Bolivia: tradición marcada por la Cuaresma
En Bolivia, el locro también presenta diferencias significativas. Alejandra Ramírez, integrante de la colectividad boliviana en Tucumán, explicó que una de las variantes más conocidas es el locro de zapallo, un caldo que combina ingredientes básicos.
Entre sus componentes principales se encuentran:
- Zapallo
- Papa
- Choclo
Este plato puede incluir carne, aunque en ese caso cambia su denominación y pasa a llamarse "carbonada". En cuanto a su consumo, el locro boliviano se asocia principalmente a Semana Santa y la Cuaresma, sin relación directa con el Día del Trabajador.
Asimismo, se destaca que las comidas típicas del 1 de mayo varían según la región. Por ejemplo, en Potosí se prepara la kalapurka, aunque no existe una regla general.
Ecuador: una preparación cotidiana
En Ecuador, el locro adopta una forma más cercana a la vida diaria. El locro de papa es una sopa cremosa elaborada con papas y queso, especialmente popular en Quito. A diferencia de otras versiones, su consumo no está ligado a fechas específicas, sino que forma parte de la cocina cotidiana, especialmente en días fríos.
La receta presenta variaciones regionales que pueden incluir:
- Maíz
- Maní
- Mariscos
También existe el yaguarlocro, una versión que incorpora menudencias y sangre frita, ampliando el abanico de posibilidades dentro de una misma denominación.
Un mismo nombre, múltiples identidades
El recorrido por estas variantes evidencia que el locro no responde a una única identidad. En cada país, el plato se adapta a los ingredientes disponibles, a las costumbres locales y a los momentos en que se comparte.
Mientras que en Argentina el locro se consolidó como un símbolo del 1 de mayo, en Perú se vincula a celebraciones religiosas, en Bolivia a la Cuaresma y en Ecuador a la vida cotidiana.
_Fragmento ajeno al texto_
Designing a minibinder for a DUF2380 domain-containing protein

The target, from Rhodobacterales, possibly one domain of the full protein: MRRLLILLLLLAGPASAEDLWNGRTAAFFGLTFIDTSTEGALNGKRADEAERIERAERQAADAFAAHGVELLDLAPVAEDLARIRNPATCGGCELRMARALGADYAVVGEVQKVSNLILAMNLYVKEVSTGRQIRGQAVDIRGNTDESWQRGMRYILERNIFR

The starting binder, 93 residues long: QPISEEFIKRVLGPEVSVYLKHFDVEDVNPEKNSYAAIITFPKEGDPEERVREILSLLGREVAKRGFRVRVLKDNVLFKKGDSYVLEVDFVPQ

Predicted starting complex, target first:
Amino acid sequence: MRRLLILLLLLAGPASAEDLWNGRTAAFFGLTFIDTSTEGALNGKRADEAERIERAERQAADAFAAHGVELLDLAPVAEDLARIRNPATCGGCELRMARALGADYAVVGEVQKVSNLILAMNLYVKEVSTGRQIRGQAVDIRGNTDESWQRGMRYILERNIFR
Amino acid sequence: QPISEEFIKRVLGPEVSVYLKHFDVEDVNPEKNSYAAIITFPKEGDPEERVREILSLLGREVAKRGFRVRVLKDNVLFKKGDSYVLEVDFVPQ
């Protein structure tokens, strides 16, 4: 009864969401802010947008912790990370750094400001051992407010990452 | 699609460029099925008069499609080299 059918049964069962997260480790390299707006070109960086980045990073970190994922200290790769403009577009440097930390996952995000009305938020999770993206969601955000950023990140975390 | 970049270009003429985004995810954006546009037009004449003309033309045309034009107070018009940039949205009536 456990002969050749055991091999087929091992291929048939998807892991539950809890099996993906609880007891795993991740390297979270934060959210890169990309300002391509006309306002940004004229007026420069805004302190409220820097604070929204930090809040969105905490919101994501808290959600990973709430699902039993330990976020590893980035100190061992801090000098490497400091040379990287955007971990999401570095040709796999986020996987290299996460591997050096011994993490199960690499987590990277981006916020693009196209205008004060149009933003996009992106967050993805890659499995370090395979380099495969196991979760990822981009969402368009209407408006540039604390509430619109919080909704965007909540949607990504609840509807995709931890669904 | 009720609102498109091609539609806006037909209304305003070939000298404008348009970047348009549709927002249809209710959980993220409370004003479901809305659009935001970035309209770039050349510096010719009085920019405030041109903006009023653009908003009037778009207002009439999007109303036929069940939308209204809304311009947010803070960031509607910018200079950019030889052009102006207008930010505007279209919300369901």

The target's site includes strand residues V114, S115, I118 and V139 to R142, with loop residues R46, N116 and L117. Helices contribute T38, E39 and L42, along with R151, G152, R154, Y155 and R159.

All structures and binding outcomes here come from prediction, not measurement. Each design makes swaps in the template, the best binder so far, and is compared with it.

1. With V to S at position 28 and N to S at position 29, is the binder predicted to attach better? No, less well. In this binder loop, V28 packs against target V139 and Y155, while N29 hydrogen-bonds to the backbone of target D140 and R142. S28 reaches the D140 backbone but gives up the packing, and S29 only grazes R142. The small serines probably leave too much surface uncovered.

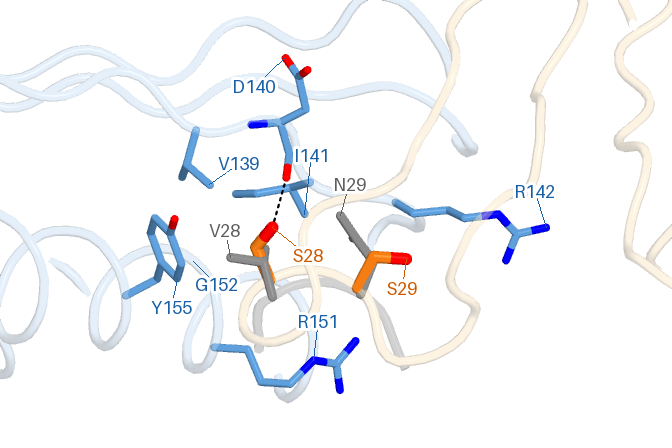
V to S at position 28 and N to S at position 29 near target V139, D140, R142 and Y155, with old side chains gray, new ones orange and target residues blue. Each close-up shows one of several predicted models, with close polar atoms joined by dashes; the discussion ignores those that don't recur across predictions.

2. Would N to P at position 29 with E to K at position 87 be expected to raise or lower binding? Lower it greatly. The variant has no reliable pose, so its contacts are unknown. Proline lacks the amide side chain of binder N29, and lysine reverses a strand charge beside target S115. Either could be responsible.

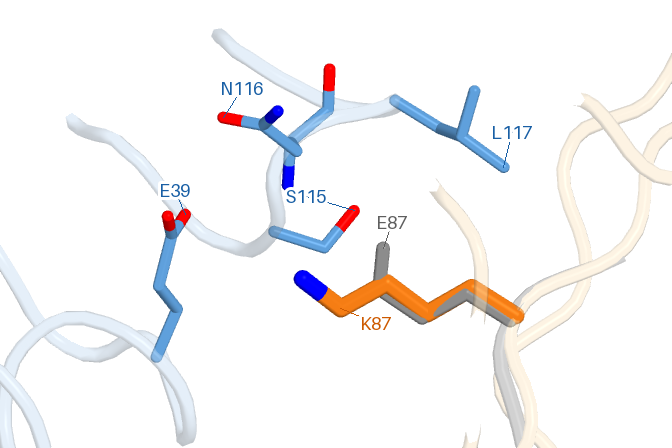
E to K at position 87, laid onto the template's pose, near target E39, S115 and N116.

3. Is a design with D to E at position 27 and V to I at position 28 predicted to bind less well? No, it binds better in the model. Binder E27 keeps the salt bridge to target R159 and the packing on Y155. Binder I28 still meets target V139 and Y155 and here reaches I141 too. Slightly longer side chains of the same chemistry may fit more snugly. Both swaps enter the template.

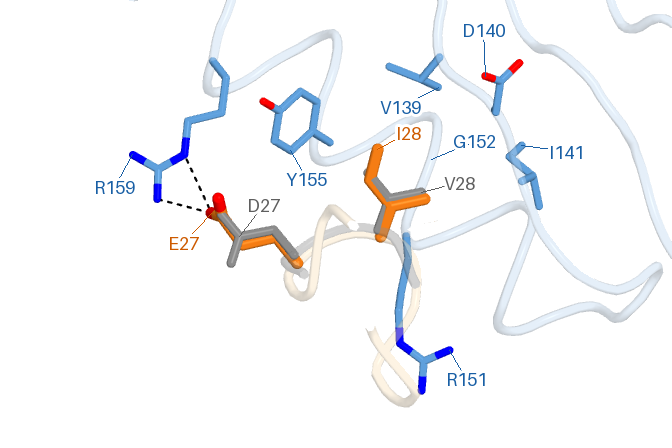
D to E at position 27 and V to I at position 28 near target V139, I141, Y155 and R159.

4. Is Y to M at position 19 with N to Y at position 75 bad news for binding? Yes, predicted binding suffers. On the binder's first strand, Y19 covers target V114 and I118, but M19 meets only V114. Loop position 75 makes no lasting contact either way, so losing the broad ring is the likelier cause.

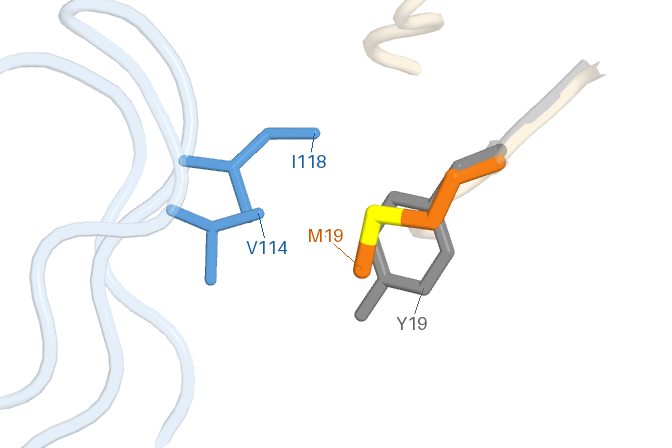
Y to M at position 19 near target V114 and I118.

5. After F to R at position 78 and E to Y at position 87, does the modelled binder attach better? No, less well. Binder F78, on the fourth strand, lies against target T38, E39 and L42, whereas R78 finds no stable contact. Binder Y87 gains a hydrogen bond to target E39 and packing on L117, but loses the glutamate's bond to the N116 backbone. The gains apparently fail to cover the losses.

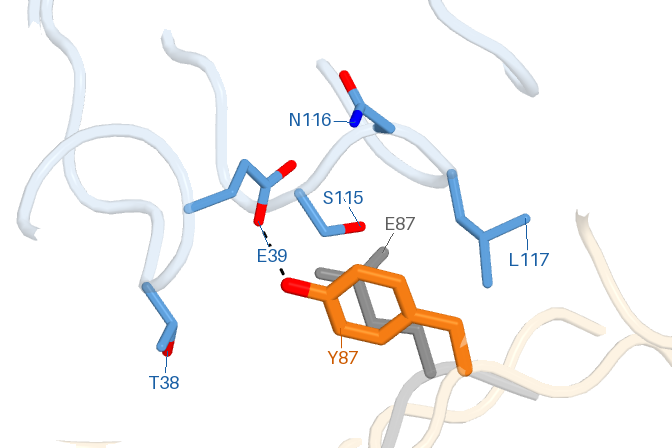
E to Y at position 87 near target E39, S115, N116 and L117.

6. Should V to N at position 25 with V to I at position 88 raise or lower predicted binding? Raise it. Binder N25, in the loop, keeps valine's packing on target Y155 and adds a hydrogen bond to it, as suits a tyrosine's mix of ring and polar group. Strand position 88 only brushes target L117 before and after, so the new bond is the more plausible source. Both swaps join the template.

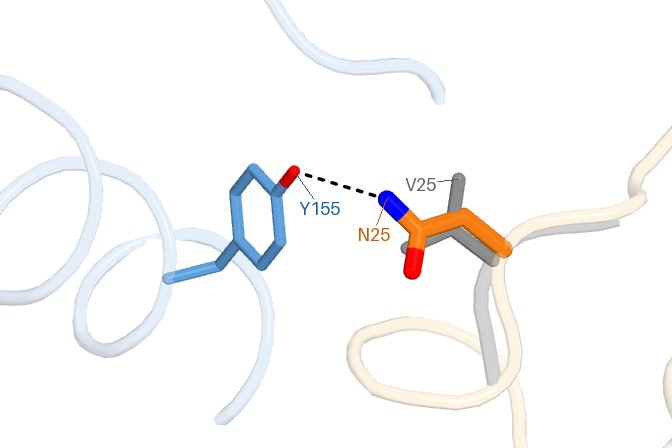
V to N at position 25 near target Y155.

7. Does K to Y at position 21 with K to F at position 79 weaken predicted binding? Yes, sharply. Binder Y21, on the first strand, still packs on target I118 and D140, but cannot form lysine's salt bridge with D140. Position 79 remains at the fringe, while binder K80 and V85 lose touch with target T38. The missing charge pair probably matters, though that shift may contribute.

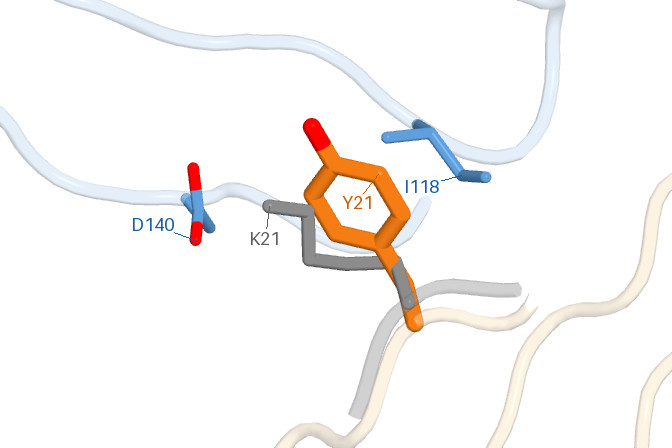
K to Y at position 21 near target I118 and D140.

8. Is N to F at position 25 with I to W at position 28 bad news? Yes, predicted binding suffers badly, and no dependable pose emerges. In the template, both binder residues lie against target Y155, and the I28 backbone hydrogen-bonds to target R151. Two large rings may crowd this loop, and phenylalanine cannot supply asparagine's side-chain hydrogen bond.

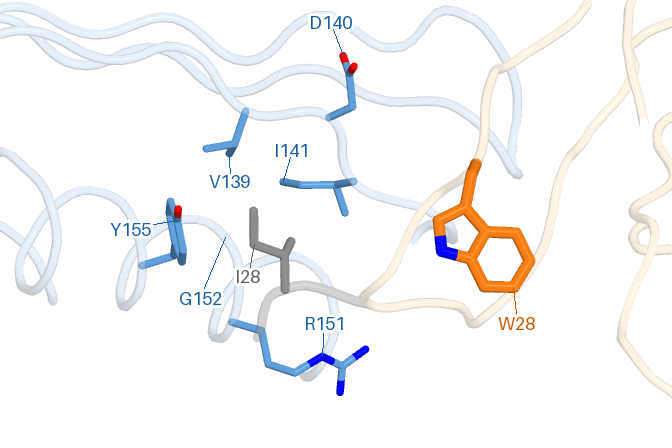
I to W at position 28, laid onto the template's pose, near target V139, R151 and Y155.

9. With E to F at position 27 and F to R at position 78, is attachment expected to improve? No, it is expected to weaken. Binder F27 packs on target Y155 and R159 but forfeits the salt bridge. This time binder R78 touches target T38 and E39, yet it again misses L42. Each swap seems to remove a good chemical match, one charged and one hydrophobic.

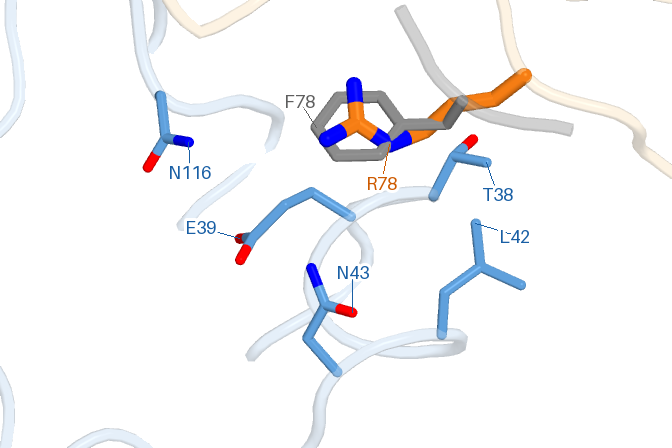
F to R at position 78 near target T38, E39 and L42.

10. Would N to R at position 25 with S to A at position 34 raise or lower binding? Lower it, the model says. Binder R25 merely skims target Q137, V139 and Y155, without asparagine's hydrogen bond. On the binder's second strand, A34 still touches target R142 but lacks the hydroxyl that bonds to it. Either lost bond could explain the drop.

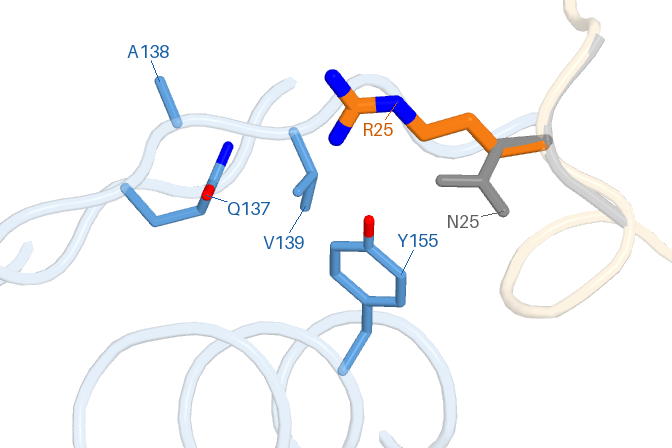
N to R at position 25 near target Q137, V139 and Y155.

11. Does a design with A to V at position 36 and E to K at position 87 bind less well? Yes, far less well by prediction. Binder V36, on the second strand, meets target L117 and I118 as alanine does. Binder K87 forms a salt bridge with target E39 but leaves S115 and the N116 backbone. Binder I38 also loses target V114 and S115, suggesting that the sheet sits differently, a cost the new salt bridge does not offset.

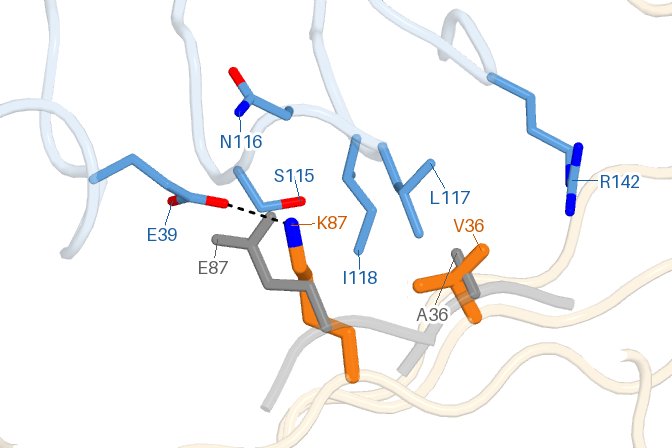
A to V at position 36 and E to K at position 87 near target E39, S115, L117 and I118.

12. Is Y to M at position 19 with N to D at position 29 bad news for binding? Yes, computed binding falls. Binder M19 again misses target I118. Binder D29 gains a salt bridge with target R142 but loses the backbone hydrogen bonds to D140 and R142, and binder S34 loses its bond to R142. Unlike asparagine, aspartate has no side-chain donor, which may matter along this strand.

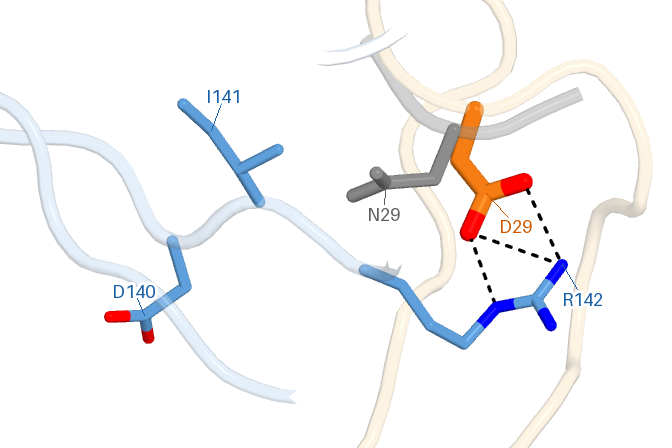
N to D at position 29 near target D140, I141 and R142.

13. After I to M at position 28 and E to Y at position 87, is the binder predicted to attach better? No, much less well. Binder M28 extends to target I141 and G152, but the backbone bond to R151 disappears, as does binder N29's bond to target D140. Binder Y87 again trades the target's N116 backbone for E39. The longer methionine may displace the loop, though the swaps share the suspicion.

Esta diversidad revela que el locro es una construcción cultural que trasciende fronteras y se redefine en cada comunidad.
Recetas tradicionales: tres versiones andinas
Las distintas formas de preparar locro se reflejan en recetas que conservan la esencia de cada región.
Locro de Huánuco (Perú):
- Carne de cordero, pollo o gallina
- Papas de distintas variedades
- Cebolla, ajo, jengibre o apio
- Sal y pimienta
Preparación: hervir la carne para obtener un caldo, agregar las papas en trozos, incorporar un sofrito de cebolla y ajo, sumar jengibre o apio, condimentar y servir como sopa con trozos de papa y carne.
Locro de zapallo (Bolivia):
- Zapallo
- Papas
- Choclo
- Queso cuartirolo
- Sal y pimienta
Preparación: hervir los ingredientes hasta formar un caldo, condimentar y servir con trozos de queso que se derriten con el calor.
Locro de papa con queso (Ecuador):
- Papas
- Aceite o manteca
- Cebolla blanca y ajo
- Comino y achiote
- Agua y leche
- Queso fresco
- Cilantro, cebolla de verdeo, palta
- Sal y ají
Preparación: cocinar las papas con condimentos, incorporar leche y queso, y servir con hierbas y acompañamientos.